Citation: Journal of Climate 31, 16; 10.1175/JCLI-D-17-0815.1
This anomalous SCSSMHC develops over the WNP and MC, which is closely associated with the SCSSM. Consequently, we define the SCSSMHC index (SCSSMHCI) as the difference in meridional velocity anomalies between the upper troposphere (250–150 hPa) and lower troposphere (1000–850 hPa) over the region (100°–150°E, 20°S–20°N). To ensure the stability of the SCSSMHCI, we select the 3 levels averaged (250, 200, and 150 hPa, as well as 1000, 925, and 850 hPa) meridional velocity anomalies to denote the upper- and lower-troposphere mean meridional wind, respectively. We also obtained a similar result using the difference in the meridional velocity anomalies between 200 and 850 hPa (not shown). To further investigate the relationship between the SCSSMHC and the anomalous PMPD, we also define the anomalous PMPD index (PMPDI) as the difference between the area-averaged precipitation anomalies in the WNP (115°–150°E, 5°–20°N) and MC (100°–140°E, 15°S–0°), which are shown in Fig. 3a.
Figure 5 shows the standardized time series of the SCSSMI, JJA SCSSMHCI, and JJA PMPDI. The correlation coefficient between the SCSSMI and JJA PMPDI is 0.77 (significant at the 99% level), suggesting more precipitation over the WNP and less precipitation over the MC for a strong SCSSM event. The correlation between the SCSSMI and JJA SCSSMHCI is negative and significant above the 99% confidence level with a value of −0.74, demonstrating the intensification of the ascending motion in the WNP and the descending motion in the MC when the SCSSM is strong. The significant correlation between the PMPDI and the SCSSMHCI in JJA (−0.85, significant at the 99% level) also illustrates the close relationship between surplus precipitation associated with the upward motion in the WNP and deficit precipitation associated with the downward motion in the MC. In addition, the IOD exhibits two significant spectrum peaks: quasi-biennial and 5–6-yr periods (Li and Mu 2001). The power spectra of JJA SCSSMI, SCSSMHCI, and PMPDI have the significant quasi-biennial peak (not shown), in accordance with one mean peak (quasi-biennial periods) of the IOD. The coherence spectrum analysis further illustrates that the quasi-biennial periods are significant among the JJA SCSSMI, PMPDI, SCSSMHCI, and DMI (not shown). These suggest that the IOD is closely linked to the SCSSM, PMPD, and SCSSMHC.

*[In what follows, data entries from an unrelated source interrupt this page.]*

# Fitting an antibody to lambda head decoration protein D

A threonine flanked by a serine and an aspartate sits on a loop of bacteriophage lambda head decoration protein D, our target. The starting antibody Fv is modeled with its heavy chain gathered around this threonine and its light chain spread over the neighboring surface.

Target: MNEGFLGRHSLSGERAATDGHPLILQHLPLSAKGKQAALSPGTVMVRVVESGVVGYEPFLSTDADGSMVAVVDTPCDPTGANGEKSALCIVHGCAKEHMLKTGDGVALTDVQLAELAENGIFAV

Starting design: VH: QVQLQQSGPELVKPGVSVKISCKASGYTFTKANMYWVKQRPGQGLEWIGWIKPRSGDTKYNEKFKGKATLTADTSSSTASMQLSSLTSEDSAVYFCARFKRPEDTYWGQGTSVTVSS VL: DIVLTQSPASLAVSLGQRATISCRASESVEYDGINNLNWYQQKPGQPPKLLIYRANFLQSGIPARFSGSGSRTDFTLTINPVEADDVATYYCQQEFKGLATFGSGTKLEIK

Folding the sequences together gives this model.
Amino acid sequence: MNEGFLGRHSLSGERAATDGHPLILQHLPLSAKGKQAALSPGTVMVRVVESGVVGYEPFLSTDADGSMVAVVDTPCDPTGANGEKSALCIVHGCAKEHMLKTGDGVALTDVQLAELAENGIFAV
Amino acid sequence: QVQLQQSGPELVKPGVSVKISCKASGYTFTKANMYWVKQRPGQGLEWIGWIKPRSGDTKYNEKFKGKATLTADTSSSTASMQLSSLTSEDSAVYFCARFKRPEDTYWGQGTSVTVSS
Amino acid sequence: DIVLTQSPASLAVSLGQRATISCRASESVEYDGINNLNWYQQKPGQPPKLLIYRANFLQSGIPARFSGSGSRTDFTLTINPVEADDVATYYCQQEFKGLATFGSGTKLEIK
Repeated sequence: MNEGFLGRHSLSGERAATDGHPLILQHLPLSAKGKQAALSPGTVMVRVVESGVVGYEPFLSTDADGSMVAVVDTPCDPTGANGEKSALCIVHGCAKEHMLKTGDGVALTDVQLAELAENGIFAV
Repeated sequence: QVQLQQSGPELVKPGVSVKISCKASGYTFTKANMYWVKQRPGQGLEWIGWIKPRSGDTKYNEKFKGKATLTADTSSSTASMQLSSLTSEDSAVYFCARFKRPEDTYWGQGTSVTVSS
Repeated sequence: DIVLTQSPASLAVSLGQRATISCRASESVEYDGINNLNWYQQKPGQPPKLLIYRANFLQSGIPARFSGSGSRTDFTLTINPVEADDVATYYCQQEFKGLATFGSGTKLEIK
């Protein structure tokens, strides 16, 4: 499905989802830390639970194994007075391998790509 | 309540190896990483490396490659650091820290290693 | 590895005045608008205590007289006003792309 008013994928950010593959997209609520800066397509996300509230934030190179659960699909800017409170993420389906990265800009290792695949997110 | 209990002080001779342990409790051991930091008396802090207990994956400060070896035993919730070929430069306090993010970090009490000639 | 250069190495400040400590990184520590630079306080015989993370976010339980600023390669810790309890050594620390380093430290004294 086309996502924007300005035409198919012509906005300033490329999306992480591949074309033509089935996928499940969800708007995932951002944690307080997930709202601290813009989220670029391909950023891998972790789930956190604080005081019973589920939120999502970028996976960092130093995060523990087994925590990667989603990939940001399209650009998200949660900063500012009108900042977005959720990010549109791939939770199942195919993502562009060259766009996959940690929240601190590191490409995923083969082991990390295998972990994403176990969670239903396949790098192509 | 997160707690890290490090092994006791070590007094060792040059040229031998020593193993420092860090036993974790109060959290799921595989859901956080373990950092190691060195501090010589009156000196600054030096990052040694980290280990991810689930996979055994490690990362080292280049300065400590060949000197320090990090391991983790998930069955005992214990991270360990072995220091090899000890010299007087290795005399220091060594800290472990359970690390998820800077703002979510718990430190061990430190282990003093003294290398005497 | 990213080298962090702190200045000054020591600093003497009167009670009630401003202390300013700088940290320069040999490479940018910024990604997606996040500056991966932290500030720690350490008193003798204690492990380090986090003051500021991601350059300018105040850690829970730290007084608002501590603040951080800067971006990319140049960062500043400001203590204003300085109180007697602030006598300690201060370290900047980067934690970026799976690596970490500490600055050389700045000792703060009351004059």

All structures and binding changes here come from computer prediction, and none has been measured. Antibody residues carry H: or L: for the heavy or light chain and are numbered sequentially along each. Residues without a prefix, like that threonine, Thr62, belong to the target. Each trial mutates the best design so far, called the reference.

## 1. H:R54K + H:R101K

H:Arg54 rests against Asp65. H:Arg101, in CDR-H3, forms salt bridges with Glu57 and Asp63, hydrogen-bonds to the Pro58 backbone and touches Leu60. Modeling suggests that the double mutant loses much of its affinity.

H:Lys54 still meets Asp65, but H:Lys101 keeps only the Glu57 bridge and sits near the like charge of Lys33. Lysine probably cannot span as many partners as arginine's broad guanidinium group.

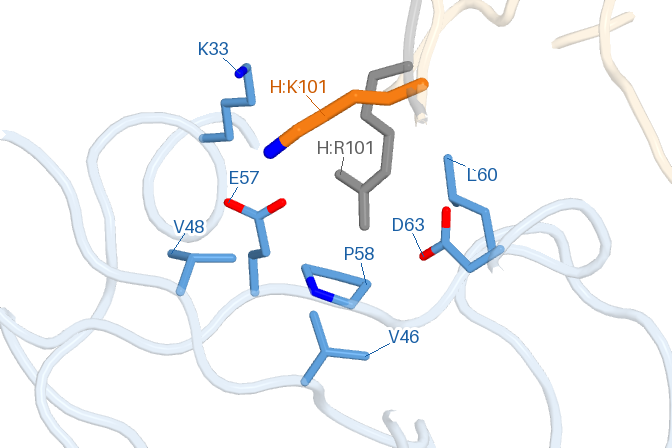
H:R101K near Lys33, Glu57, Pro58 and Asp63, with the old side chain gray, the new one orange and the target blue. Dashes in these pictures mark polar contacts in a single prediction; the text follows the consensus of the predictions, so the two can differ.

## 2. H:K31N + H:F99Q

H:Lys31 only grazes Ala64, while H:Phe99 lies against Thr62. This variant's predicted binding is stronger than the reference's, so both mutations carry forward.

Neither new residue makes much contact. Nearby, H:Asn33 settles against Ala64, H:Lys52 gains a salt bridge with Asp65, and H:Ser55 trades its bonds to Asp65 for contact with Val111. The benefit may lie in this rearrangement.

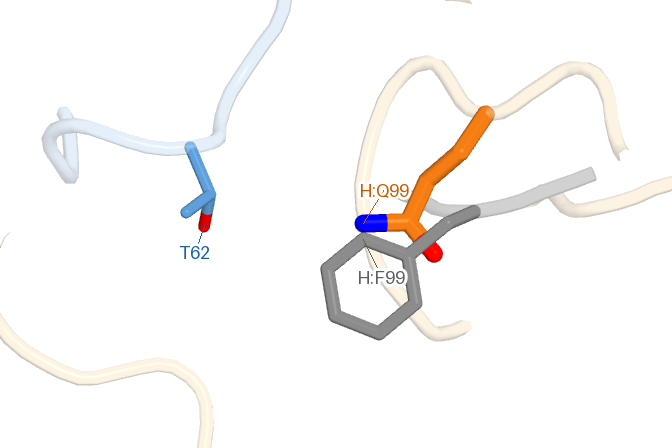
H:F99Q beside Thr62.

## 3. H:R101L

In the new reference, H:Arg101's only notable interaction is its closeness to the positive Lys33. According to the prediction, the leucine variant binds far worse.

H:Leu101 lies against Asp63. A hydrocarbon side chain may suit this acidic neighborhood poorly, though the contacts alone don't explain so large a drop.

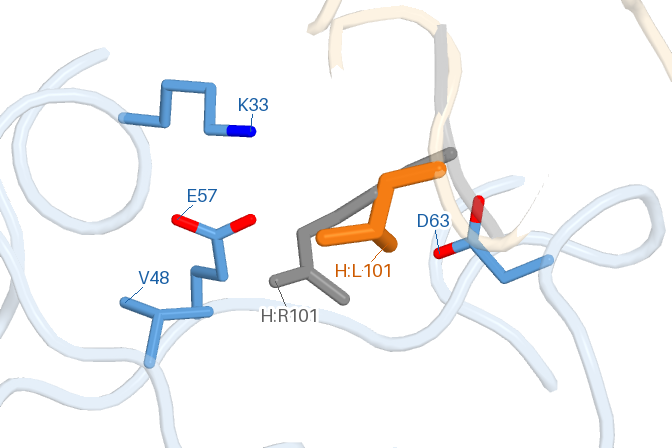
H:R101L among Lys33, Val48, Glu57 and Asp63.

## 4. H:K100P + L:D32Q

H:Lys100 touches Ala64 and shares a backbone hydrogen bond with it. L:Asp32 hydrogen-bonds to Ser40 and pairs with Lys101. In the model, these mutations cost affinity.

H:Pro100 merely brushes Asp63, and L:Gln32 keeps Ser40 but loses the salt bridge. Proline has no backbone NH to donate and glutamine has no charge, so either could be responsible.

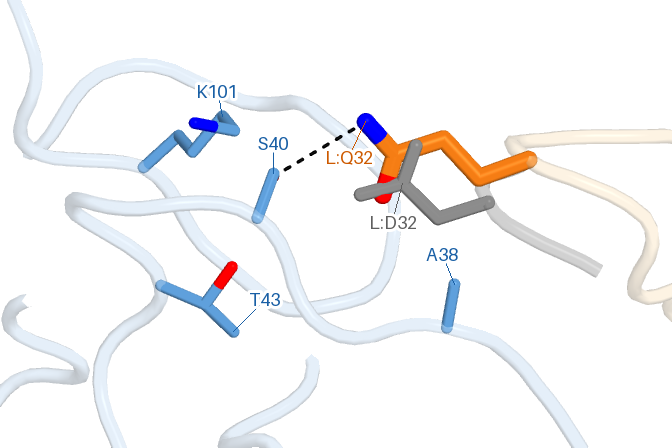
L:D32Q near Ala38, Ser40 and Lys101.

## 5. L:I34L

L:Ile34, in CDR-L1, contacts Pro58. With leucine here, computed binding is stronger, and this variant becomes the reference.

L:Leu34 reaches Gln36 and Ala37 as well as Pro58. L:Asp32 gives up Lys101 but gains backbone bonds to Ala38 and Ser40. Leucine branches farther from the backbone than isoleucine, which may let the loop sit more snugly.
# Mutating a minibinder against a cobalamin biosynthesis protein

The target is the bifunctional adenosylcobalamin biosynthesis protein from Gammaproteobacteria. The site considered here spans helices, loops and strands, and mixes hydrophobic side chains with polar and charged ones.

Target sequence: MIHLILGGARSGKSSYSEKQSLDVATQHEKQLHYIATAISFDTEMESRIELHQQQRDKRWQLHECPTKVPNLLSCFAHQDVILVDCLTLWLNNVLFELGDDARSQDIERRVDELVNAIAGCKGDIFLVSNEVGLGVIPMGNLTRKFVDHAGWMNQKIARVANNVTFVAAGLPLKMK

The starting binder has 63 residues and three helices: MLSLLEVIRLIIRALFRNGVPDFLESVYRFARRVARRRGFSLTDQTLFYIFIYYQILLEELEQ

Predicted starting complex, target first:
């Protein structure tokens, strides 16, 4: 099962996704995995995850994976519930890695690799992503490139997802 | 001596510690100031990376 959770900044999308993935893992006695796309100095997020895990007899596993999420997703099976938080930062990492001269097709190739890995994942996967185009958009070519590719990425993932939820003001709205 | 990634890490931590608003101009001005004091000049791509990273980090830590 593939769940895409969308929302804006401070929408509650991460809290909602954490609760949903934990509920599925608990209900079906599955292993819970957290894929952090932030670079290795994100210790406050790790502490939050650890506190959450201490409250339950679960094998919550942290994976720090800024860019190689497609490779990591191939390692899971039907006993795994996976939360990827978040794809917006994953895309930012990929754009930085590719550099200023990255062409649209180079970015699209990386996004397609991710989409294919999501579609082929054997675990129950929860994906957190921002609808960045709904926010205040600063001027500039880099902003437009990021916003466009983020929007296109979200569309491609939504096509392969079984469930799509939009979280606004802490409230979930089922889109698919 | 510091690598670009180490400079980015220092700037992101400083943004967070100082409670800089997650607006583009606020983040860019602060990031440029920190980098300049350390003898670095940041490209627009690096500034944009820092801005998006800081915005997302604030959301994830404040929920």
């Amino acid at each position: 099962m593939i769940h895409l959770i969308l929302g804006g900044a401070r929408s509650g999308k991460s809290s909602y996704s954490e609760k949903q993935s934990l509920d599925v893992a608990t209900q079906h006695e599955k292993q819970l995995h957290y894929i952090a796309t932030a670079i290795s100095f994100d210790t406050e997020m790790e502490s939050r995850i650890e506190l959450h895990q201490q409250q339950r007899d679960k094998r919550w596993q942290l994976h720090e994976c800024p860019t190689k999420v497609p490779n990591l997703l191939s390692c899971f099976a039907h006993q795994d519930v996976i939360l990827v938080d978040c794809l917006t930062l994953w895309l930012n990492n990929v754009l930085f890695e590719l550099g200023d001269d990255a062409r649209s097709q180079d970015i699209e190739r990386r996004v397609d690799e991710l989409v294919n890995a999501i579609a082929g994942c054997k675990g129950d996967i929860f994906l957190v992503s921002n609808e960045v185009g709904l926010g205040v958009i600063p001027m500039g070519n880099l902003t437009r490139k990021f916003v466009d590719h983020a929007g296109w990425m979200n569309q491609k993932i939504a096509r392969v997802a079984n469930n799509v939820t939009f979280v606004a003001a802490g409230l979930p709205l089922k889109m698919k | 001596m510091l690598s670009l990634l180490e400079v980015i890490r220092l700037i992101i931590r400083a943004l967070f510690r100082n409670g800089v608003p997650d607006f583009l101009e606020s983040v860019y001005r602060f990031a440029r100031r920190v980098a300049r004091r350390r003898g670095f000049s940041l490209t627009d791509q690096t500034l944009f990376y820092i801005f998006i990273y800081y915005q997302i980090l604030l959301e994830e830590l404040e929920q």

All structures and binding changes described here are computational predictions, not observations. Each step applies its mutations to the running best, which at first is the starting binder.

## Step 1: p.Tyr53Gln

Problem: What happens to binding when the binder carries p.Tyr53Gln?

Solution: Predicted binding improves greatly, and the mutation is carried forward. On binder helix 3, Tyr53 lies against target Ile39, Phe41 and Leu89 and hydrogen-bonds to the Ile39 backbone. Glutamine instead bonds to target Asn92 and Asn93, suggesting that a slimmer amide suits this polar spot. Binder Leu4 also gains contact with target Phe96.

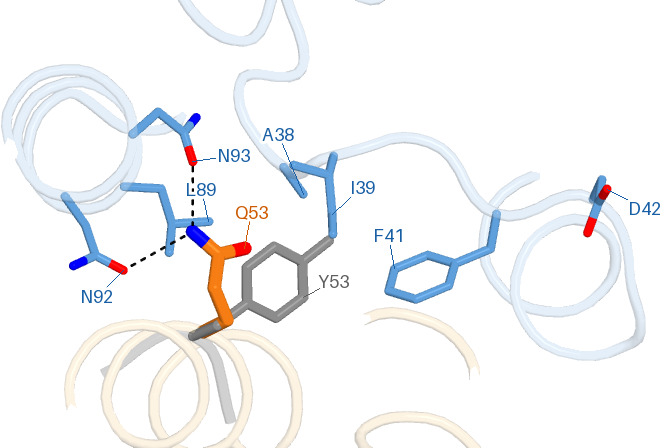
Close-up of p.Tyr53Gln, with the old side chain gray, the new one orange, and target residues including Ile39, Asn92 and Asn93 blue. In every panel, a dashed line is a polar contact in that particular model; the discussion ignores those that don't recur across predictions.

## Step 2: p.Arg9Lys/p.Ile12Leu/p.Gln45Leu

Standardized time series of the SCSSMI (bars), JJA SCSSMHCI (black line), and PMPDI (red line) during 1948–2015. The correlation coefficient R of the SCSSMI with JJA PMPDI and SCSSMHCI is 0.77 and −0.74, respectively. The correlation coefficient R is −0.85 between the PMPDI and the SCSSMHCI in JJA. All correlation coefficients are beyond the 99% confidence level.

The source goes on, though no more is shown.